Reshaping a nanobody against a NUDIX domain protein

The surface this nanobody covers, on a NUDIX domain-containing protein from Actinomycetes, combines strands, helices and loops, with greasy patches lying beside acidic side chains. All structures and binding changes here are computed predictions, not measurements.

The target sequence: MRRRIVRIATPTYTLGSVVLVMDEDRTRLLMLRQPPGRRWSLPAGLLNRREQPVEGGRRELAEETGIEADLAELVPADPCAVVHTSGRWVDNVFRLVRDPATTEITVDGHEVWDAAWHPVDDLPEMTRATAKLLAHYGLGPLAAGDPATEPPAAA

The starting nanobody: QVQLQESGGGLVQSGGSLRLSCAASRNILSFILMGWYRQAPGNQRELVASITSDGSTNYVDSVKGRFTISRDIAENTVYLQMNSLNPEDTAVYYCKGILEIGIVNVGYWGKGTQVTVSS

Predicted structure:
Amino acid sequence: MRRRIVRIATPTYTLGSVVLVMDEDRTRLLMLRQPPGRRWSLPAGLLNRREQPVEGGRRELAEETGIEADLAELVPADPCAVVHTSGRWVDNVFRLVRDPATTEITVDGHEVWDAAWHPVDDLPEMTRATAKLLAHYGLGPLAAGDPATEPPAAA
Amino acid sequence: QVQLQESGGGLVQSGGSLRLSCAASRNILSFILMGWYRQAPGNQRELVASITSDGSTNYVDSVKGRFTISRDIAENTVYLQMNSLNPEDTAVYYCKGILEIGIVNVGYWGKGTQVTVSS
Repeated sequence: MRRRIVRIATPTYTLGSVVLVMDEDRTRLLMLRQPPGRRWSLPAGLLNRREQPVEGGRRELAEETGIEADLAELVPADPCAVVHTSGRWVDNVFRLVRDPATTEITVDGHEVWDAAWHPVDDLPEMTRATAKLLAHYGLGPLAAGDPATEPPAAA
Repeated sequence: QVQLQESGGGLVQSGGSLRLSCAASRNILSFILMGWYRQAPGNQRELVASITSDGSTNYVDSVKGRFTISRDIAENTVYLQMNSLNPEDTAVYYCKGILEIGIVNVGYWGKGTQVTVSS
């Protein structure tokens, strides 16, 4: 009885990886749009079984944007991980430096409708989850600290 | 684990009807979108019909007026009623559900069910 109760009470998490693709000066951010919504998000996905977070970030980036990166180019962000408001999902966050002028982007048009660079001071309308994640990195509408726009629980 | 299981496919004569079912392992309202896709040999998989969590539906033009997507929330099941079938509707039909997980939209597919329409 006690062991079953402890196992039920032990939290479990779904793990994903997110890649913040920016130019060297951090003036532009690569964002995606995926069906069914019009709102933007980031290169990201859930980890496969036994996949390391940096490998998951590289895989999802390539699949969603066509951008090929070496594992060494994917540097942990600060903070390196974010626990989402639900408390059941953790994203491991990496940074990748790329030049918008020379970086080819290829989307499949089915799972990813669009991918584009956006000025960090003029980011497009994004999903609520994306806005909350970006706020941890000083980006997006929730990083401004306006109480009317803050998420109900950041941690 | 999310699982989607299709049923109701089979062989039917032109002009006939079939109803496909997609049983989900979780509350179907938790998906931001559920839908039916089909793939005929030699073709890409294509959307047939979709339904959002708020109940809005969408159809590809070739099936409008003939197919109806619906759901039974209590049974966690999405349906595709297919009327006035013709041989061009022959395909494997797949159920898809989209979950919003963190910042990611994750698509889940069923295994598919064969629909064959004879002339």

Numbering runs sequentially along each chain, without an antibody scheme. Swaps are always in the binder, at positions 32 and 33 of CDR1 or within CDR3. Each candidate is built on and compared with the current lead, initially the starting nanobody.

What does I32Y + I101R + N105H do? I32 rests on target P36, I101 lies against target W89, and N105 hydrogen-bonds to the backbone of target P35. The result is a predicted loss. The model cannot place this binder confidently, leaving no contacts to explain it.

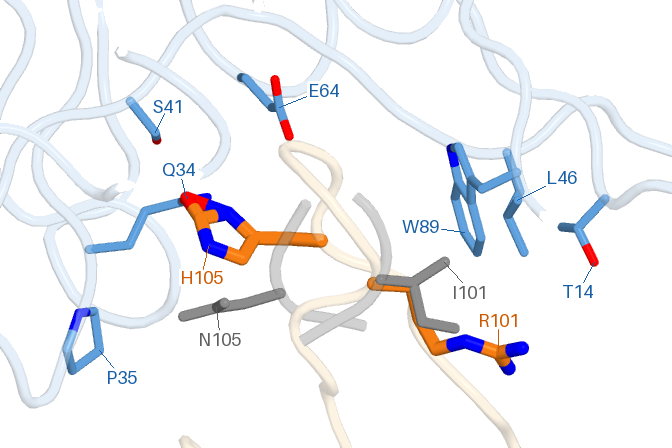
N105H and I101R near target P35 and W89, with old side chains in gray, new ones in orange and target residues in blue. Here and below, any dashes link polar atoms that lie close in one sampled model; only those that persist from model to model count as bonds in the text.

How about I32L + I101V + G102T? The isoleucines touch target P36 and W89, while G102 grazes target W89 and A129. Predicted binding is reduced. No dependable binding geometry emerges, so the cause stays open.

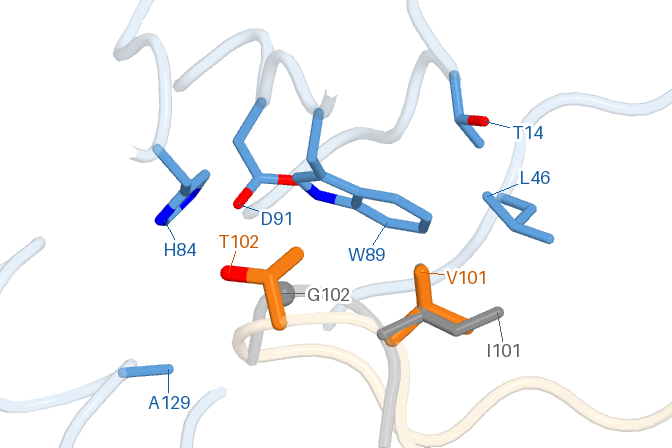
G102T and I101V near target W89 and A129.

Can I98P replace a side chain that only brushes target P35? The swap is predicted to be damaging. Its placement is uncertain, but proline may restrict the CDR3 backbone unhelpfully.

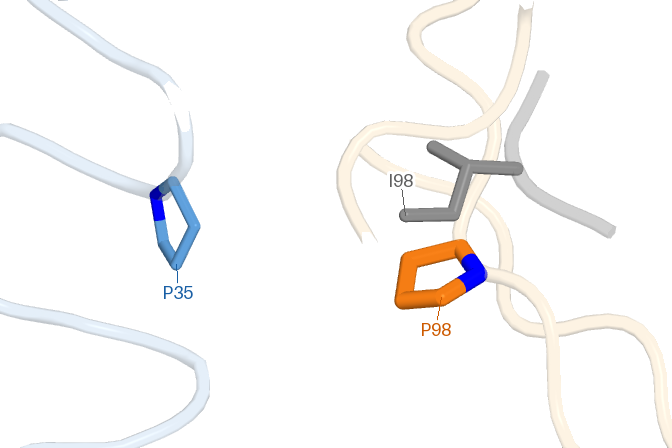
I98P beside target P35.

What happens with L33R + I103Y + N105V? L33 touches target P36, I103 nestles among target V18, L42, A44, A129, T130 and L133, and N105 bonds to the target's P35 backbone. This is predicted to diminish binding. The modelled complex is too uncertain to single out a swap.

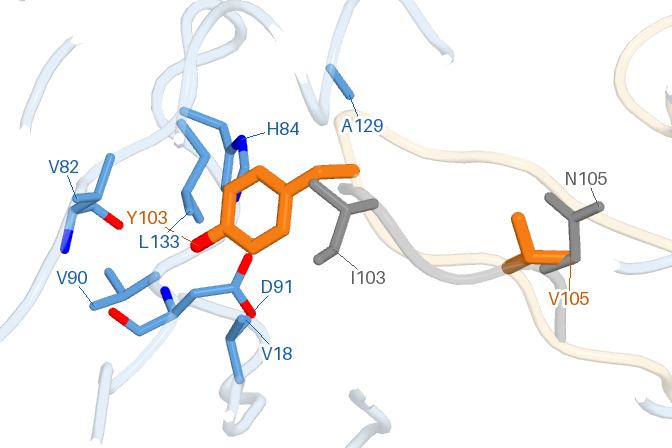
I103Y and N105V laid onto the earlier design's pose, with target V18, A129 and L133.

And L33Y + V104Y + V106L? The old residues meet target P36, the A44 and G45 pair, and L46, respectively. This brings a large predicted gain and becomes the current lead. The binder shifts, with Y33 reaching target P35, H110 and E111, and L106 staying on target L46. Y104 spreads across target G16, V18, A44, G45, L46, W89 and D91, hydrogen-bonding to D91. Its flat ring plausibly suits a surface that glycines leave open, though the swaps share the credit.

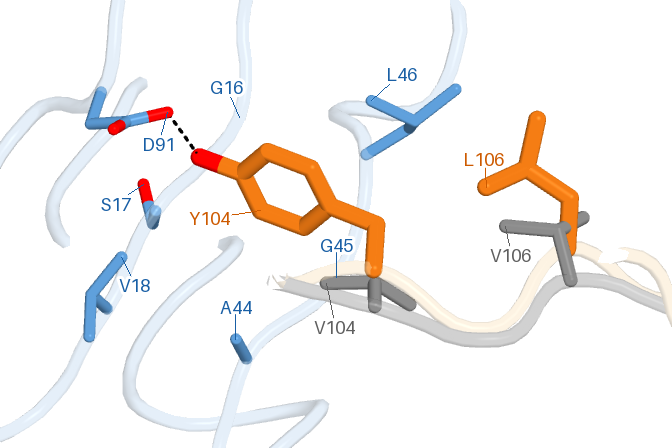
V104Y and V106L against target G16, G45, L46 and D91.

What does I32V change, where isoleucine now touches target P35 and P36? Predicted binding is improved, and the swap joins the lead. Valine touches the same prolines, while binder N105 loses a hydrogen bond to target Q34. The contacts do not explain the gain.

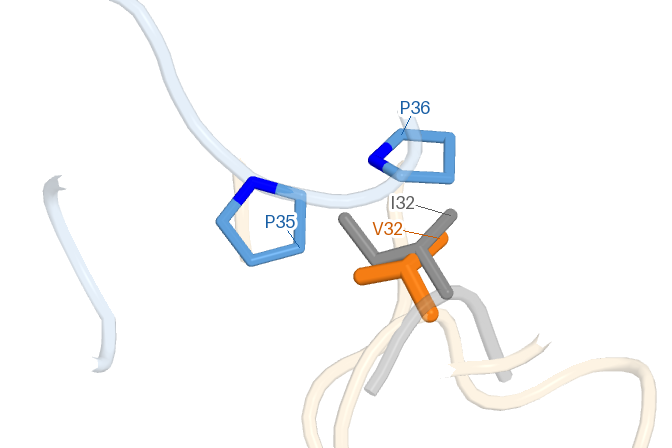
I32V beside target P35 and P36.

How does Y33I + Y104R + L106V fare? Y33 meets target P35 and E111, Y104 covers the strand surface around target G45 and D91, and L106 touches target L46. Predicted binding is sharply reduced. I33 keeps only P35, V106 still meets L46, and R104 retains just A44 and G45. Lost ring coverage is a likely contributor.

+-------+

What is being asked:
Transcribe the material exactly, and leave out whatever pictures it holds.

Solution for this problem:
Reshaping a nanobody against a NUDIX domain protein

The surface this nanobody covers, on a NUDIX domain-containing protein from Actinomycetes, combines strands, helices and loops, with greasy patches lying beside acidic side chains. All structures and binding changes here are computed predictions, not measurements.

The target sequence: MRRRIVRIATPTYTLGSVVLVMDEDRTRLLMLRQPPGRRWSLPAGLLNRREQPVEGGRRELAEETGIEADLAELVPADPCAVVHTSGRWVDNVFRLVRDPATTEITVDGHEVWDAAWHPVDDLPEMTRATAKLLAHYGLGPLAAGDPATEPPAAA

The starting nanobody: QVQLQESGGGLVQSGGSLRLSCAASRNILSFILMGWYRQAPGNQRELVASITSDGSTNYVDSVKGRFTISRDIAENTVYLQMNSLNPEDTAVYYCKGILEIGIVNVGYWGKGTQVTVSS

Predicted structure:
Amino acid sequence: MRRRIVRIATPTYTLGSVVLVMDEDRTRLLMLRQPPGRRWSLPAGLLNRREQPVEGGRRELAEETGIEADLAELVPADPCAVVHTSGRWVDNVFRLVRDPATTEITVDGHEVWDAAWHPVDDLPEMTRATAKLLAHYGLGPLAAGDPATEPPAAA
Amino acid sequence: QVQLQESGGGLVQSGGSLRLSCAASRNILSFILMGWYRQAPGNQRELVASITSDGSTNYVDSVKGRFTISRDIAENTVYLQMNSLNPEDTAVYYCKGILEIGIVNVGYWGKGTQVTVSS
Repeated sequence: MRRRIVRIATPTYTLGSVVLVMDEDRTRLLMLRQPPGRRWSLPAGLLNRREQPVEGGRRELAEETGIEADLAELVPADPCAVVHTSGRWVDNVFRLVRDPATTEITVDGHEVWDAAWHPVDDLPEMTRATAKLLAHYGLGPLAAGDPATEPPAAA
Repeated sequence: QVQLQESGGGLVQSGGSLRLSCAASRNILSFILMGWYRQAPGNQRELVASITSDGSTNYVDSVKGRFTISRDIAENTVYLQMNSLNPEDTAVYYCKGILEIGIVNVGYWGKGTQVTVSS
């Protein structure tokens, strides 16, 4: 009885990886749009079984944007991980430096409708989850600290 | 684990009807979108019909007026009623559900069910 109760009470998490693709000066951010919504998000996905977070970030980036990166180019962000408001999902966050002028982007048009660079001071309308994640990195509408726009629980 | 299981496919004569079912392992309202896709040999998989969590539906033009997507929330099941079938509707039909997980939209597919329409 006690062991079953402890196992039920032990939290479990779904793990994903997110890649913040920016130019060297951090003036532009690569964002995606995926069906069914019009709102933007980031290169990201859930980890496969036994996949390391940096490998998951590289895989999802390539699949969603066509951008090929070496594992060494994917540097942990600060903070390196974010626990989402639900408390059941953790994203491991990496940074990748790329030049918008020379970086080819290829989307499949089915799972990813669009991918584009956006000025960090003029980011497009994004999903609520994306806005909350970006706020941890000083980006997006929730990083401004306006109480009317803050998420109900950041941690 | 999310699982989607299709049923109701089979062989039917032109002009006939079939109803496909997609049983989900979780509350179907938790998906931001559920839908039916089909793939005929030699073709890409294509959307047939979709339904959002708020109940809005969408159809590809070739099936409008003939197919109806619906759901039974209590049974966690999405349906595709297919009327006035013709041989061009022959395909494997797949159920898809989209979950919003963190910042990611994750698509889940069923295994598919064969629909064959004879002339």

Numbering runs sequentially along each chain, without an antibody scheme. Swaps are always in the binder, at positions 32 and 33 of CDR1 or within CDR3. Each candidate is built on and compared with the current lead, initially the starting nanobody.

What does I32Y + I101R + N105H do? I32 rests on target P36, I101 lies against target W89, and N105 hydrogen-bonds to the backbone of target P35. The result is a predicted loss. The model cannot place this binder confidently, leaving no contacts to explain it.

N105H and I101R near target P35 and W89, with old side chains in gray, new ones in orange and target residues in blue. Here and below, any dashes link polar atoms that lie close in one sampled model; only those that persist from model to model count as bonds in the text.

How about I32L + I101V + G102T? The isoleucines touch target P36 and W89, while G102 grazes target W89 and A129. Predicted binding is reduced. No dependable binding geometry emerges, so the cause stays open.

G102T and I101V near target W89 and A129.

Can I98P replace a side chain that only brushes target P35? The swap is predicted to be damaging. Its placement is uncertain, but proline may restrict the CDR3 backbone unhelpfully.

I98P beside target P35.

What happens with L33R + I103Y + N105V? L33 touches target P36, I103 nestles among target V18, L42, A44, A129, T130 and L133, and N105 bonds to the target's P35 backbone. This is predicted to diminish binding. The modelled complex is too uncertain to single out a swap.

I103Y and N105V laid onto the earlier design's pose, with target V18, A129 and L133.

And L33Y + V104Y + V106L? The old residues meet target P36, the A44 and G45 pair, and L46, respectively. This brings a large predicted gain and becomes the current lead. The binder shifts, with Y33 reaching target P35, H110 and E111, and L106 staying on target L46. Y104 spreads across target G16, V18, A44, G45, L46, W89 and D91, hydrogen-bonding to D91. Its flat ring plausibly suits a surface that glycines leave open, though the swaps share the credit.

V104Y and V106L against target G16, G45, L46 and D91.

What does I32V change, where isoleucine now touches target P35 and P36? Predicted binding is improved, and the swap joins the lead. Valine touches the same prolines, while binder N105 loses a hydrogen bond to target Q34. The contacts do not explain the gain.

I32V beside target P35 and P36.

How does Y33I + Y104R + L106V fare? Y33 meets target P35 and E111, Y104 covers the strand surface around target G45 and D91, and L106 touches target L46. Predicted binding is sharply reduced. I33 keeps only P35, V106 still meets L46, and R104 retains just A44 and G45. Lost ring coverage is a likely contributor.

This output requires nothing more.